Dictionary filtering: Example 2
Let us assume we want to filter the students whose scores were above 50 marks.
marks = {'Alice': 45, 'Bob': 75, 'Carol': 60, 'Dave': 40}
# Keep only students with marks greater than 50
passed = {name: score for name, score in marks.items() if score > 50}
print(passed) # Output: {'Bob': 75, 'Carol': 60}

Key Point:
To filter what you want, just include an if condition.
This works for both lists and dictionaries.
This simple principle makes your code short, simple, and readable.


28.Is it possible to have multiple instances of the same key in a Python dictionary?
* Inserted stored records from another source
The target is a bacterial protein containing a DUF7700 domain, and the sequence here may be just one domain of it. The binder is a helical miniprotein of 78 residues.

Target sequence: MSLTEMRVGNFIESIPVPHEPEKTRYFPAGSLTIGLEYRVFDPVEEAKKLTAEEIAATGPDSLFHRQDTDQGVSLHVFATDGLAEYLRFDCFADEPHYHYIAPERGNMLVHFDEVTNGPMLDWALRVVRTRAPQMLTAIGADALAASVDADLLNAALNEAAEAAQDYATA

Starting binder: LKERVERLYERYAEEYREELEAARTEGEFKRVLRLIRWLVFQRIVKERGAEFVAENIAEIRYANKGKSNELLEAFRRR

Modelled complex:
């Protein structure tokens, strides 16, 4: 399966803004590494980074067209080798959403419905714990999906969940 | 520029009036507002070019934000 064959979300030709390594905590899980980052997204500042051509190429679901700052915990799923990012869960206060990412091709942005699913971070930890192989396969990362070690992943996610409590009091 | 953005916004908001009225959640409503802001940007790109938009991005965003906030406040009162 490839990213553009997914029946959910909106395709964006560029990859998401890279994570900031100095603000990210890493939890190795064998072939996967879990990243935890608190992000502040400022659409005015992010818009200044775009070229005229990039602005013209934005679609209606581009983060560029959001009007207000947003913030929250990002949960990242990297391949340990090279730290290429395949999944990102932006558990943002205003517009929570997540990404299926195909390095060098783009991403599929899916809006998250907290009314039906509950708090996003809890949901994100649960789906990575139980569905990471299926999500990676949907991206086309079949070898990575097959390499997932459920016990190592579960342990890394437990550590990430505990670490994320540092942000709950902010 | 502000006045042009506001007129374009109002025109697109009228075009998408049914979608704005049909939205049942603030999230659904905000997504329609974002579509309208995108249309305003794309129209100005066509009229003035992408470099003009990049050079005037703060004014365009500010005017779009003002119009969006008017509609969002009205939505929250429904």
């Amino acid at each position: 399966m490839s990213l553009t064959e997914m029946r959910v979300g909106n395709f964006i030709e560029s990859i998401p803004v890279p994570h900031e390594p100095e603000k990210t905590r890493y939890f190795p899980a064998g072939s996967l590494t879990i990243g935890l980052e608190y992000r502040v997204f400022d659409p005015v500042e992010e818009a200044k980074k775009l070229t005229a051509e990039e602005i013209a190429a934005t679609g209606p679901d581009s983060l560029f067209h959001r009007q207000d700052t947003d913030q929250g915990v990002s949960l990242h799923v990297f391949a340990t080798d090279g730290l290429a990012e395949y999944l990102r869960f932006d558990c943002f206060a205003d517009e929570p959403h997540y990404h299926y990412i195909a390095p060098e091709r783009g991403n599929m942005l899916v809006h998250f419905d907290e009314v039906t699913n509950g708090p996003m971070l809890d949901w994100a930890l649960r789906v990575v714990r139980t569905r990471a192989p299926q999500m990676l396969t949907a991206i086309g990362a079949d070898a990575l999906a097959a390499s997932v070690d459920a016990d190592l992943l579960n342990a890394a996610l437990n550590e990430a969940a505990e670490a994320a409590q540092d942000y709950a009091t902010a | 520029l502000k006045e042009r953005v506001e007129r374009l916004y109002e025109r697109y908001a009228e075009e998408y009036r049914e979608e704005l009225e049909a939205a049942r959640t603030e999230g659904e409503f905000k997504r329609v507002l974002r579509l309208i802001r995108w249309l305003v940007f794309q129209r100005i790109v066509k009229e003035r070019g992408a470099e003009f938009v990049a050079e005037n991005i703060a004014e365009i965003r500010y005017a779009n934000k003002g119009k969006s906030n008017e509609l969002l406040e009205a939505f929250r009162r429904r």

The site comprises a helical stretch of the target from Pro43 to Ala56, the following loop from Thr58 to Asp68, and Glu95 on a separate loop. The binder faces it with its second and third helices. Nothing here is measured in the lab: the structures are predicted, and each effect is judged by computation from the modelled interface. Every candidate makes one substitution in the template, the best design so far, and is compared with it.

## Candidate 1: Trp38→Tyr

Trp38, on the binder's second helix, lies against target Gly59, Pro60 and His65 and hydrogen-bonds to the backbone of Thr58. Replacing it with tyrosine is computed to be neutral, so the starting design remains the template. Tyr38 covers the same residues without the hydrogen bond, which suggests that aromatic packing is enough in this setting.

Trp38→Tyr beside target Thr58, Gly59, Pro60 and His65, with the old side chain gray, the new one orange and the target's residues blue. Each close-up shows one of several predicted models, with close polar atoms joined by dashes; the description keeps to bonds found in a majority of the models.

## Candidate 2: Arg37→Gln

Give reasons if yes or no.

A dictionary can't have the same key twice in Python.
Why?
All the keys should be unique in a dictionary. If we use the same key again, Python will overwrite the value present with the new value and will not keep both.
Example:
my_dict = {'a': 1, 'b': 2, 'a': 3}
print(my_dict) # =Output: {'a': 3, 'b': 2}
The second one 'a' changes the other one.
So 'a': 1 is no more and 'a': 3 stays.

Quick Note:
Keys in the dictionaries must be unique.
In the case of repetition, only the last one takes effect.
Keeps it clean and understandable while searching.


29. Is it possible to have multiple instances of the same value in a Python dictionary? Give reasons if yes or no.

The same value in a Python dictionary can be repeated many times. Different keys are always important!

Why?
Python only checks for unique keys, it does not care about value repetition. So two different keys can have exactly the same value.
Example:
my_dict = {'apple': 10, 'banana': 20, 'cherry': 10}
print(my_dict)
# Output: {'apple': 10, 'banana': 20, 'cherry': 10}
In the above example, both "apple" and "cherry" represent value 10. That's absolutely fine.

A quick tip:
Keys must be different.
Values may be the same.
This is useful when multiple items have the same number, label or result.


30.How do you create a copy of a dictionary? (.copy())

The .copy() method is used to make a duplicate copy of the dictionary. This one gives rise to a new dictionary containing the same key-value pairs.

Example:
original = {'name': 'John', 'age': 30}
# Make a copy
copy_dict = original.copy()
print(copy_dict)
# Output: {'name': 'John', 'age': 30}

Why to use .copy()?
If you say new_dict = original, both of them will point to the same dictionary: changing the content in one of them will change the content in another. Using .copy() creates a new copy, so the original is safe from any alteration done in the copy.

Quick Points:
.copy() creates a separate copy.
Original and copy can be referred and operated upon separately.
Useful when you wish to keep the original safe while you work on the copy.